Dès lors, les craintes de l’installation d’une inflation endémique et le besoin de maitriser la masse monétaire résultant du quantitativisme, nous amènent à la situation d’aujourd’hui.
Un problème structurel du logement
Il était donc impossible de freiner l’envolée des taux ?
Si on se cale sur les motivations invoquées par les autorités de supervision monétaires internationales et la BDF, non. La hausse des taux était incontournable. Après, on peut s’interroger sur le fondement même de la situation et la pertinence de prodiguer des traitements curatifs à une situation qui ne peut jamais être comparable aux précédentes crises.

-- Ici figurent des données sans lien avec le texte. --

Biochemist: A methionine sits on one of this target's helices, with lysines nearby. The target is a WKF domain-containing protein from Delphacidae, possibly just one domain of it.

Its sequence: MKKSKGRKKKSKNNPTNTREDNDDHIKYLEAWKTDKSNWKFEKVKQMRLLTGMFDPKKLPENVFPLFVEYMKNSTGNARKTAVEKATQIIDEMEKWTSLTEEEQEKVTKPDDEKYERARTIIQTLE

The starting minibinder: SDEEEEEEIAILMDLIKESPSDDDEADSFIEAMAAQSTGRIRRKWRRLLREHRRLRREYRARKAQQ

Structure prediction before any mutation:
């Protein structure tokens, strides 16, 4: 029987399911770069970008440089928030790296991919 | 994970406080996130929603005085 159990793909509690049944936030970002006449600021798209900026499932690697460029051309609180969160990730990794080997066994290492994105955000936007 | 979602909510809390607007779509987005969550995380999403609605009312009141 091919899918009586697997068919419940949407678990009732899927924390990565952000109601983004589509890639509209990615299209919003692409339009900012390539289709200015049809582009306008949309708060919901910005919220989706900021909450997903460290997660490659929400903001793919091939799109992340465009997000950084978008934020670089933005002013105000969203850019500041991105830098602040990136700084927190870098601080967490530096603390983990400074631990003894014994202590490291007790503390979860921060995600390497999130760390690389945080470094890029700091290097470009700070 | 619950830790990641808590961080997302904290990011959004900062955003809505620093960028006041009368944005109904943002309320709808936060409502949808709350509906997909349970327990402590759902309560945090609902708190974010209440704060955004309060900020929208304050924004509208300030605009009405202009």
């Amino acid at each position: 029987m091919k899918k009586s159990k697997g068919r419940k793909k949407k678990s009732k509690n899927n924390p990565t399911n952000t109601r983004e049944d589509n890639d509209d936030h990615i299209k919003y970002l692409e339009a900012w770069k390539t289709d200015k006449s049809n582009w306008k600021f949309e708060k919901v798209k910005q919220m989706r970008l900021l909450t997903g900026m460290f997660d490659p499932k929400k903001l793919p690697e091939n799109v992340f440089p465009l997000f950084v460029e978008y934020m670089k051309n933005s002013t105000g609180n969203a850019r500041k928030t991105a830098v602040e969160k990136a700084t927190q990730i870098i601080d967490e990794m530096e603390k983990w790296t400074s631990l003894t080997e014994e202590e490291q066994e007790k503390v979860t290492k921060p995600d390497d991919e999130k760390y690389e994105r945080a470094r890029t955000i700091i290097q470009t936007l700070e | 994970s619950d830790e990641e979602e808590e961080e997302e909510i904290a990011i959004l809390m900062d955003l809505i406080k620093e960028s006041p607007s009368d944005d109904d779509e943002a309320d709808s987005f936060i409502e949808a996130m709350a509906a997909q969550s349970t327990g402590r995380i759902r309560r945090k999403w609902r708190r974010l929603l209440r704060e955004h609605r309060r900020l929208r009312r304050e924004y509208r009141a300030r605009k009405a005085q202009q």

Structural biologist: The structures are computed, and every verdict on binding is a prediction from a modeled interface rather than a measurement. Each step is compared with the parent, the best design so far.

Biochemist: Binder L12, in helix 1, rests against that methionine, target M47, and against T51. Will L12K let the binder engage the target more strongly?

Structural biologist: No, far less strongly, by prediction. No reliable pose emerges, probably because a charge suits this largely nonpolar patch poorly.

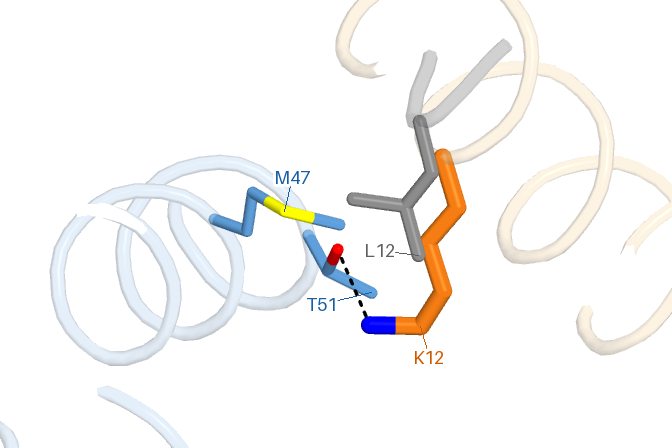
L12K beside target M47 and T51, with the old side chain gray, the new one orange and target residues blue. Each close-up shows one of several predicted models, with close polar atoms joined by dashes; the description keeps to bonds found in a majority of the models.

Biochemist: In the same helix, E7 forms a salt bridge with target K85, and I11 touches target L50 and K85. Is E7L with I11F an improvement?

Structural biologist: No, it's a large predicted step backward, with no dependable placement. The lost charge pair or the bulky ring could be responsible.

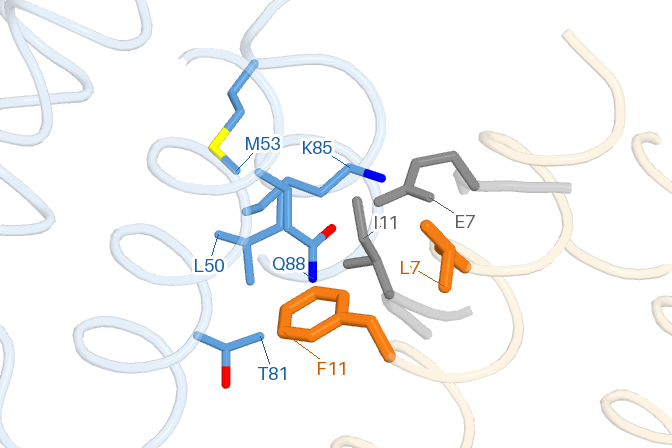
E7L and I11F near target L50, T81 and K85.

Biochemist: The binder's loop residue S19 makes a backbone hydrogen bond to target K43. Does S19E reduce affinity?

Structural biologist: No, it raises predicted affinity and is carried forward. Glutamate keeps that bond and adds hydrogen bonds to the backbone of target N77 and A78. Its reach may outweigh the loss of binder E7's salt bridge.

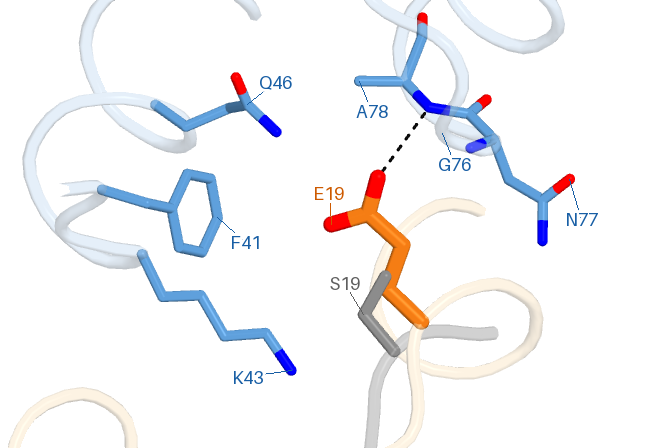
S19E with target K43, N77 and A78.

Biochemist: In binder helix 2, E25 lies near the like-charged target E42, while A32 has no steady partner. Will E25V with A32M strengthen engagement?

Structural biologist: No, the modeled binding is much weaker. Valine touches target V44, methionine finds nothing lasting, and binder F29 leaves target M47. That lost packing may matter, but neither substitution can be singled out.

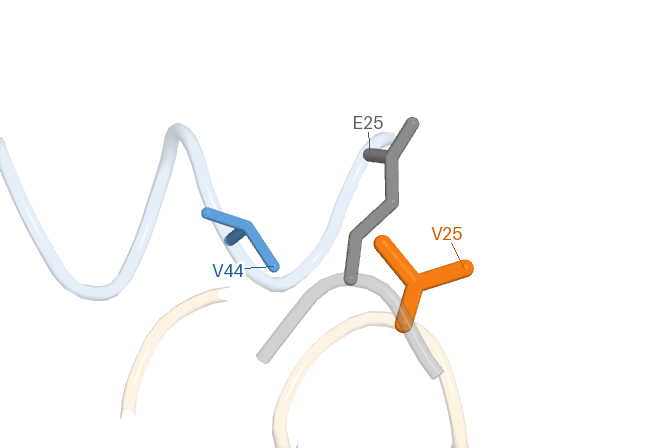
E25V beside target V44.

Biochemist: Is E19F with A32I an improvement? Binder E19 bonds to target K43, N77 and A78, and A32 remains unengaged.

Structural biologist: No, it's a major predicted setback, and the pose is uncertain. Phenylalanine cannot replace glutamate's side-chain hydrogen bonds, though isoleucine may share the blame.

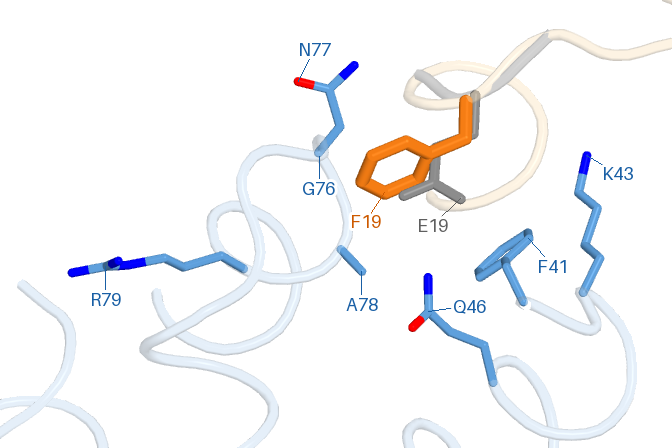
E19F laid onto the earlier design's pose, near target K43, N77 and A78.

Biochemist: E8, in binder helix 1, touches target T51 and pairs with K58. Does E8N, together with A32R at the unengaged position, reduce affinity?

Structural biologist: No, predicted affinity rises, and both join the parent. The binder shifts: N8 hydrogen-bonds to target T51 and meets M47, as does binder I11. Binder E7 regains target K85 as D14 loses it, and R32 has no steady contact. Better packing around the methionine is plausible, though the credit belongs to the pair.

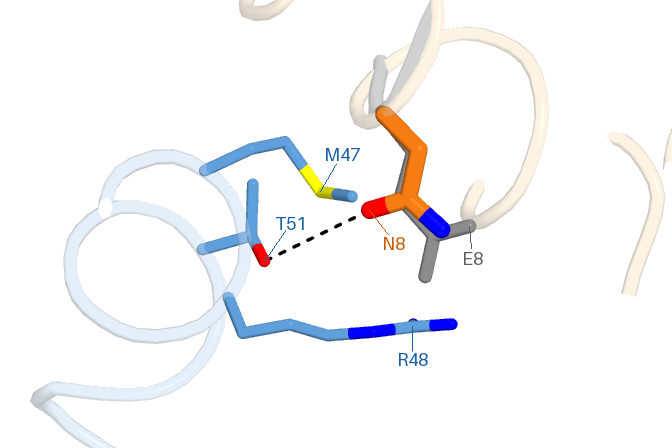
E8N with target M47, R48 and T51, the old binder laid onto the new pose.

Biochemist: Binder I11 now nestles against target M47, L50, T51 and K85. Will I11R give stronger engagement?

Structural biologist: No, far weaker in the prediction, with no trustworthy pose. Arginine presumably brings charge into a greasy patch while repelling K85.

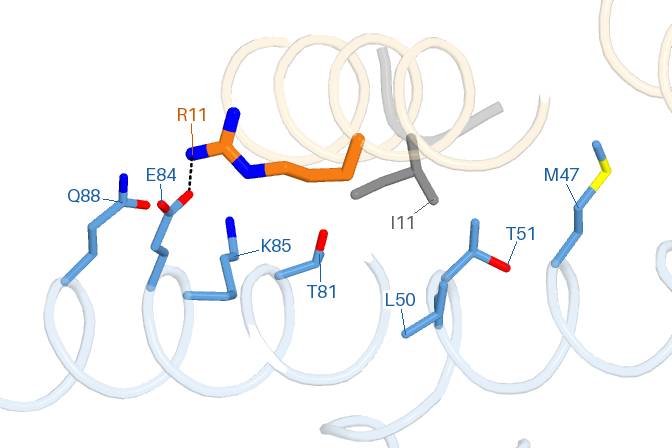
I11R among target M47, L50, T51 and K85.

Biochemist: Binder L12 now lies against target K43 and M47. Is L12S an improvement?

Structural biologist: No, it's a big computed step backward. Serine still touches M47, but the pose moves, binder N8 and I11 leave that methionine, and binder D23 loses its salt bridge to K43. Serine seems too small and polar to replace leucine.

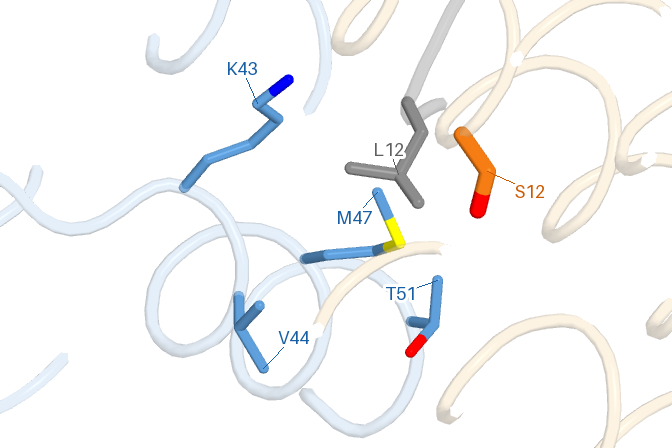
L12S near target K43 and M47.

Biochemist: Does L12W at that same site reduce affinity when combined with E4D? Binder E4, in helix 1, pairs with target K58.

En effet, nous n’étions pas sur une bulle spéculative à proprement parler, du moins en France. On est toujours sur un problème structurel de logement et de valorisation des actifs immobiliers. De plus, la France présente cette particularité d’une distribution quasi exclusive en prêts à taux fixe. Les autorités européennes avaient alerté la France en 2015 et 2016 en demandant à la France d’intégrer une dose de taux révisables dans les financements des projets résidentiels. Les délégations françaises auprès de Bruxelles avaient alors négocié un statu quo pour quelques années au prétexte d’un niveau de solidité des fonds propres bancaires et d’une politique de surveillance du système qui avait fait ses preuves durant la crise des subprimes (NDLR : merci tout de même à l’État d’avoir soutenu avec presque 200 Milliards € le système bancaire à ce moment-là, même si tout a été remboursé par les banques ensuite et très vite).
Le sujet est resté néanmoins d’actualité car entre les renégociations des années 2014-2018 puis l’euphorie du marché immobilier et une période de taux maintenus bas pour accompagner la reprise économique, les bilans bancaires se sont gorgés d’encours de prêts longs à des niveaux de taux préoccupants en cas de remontée possible. Et c’est ce qui s’est passé, du fait d’évènements exogènes, mais qui met en avant le risque de liquidité porté par le système bancaire.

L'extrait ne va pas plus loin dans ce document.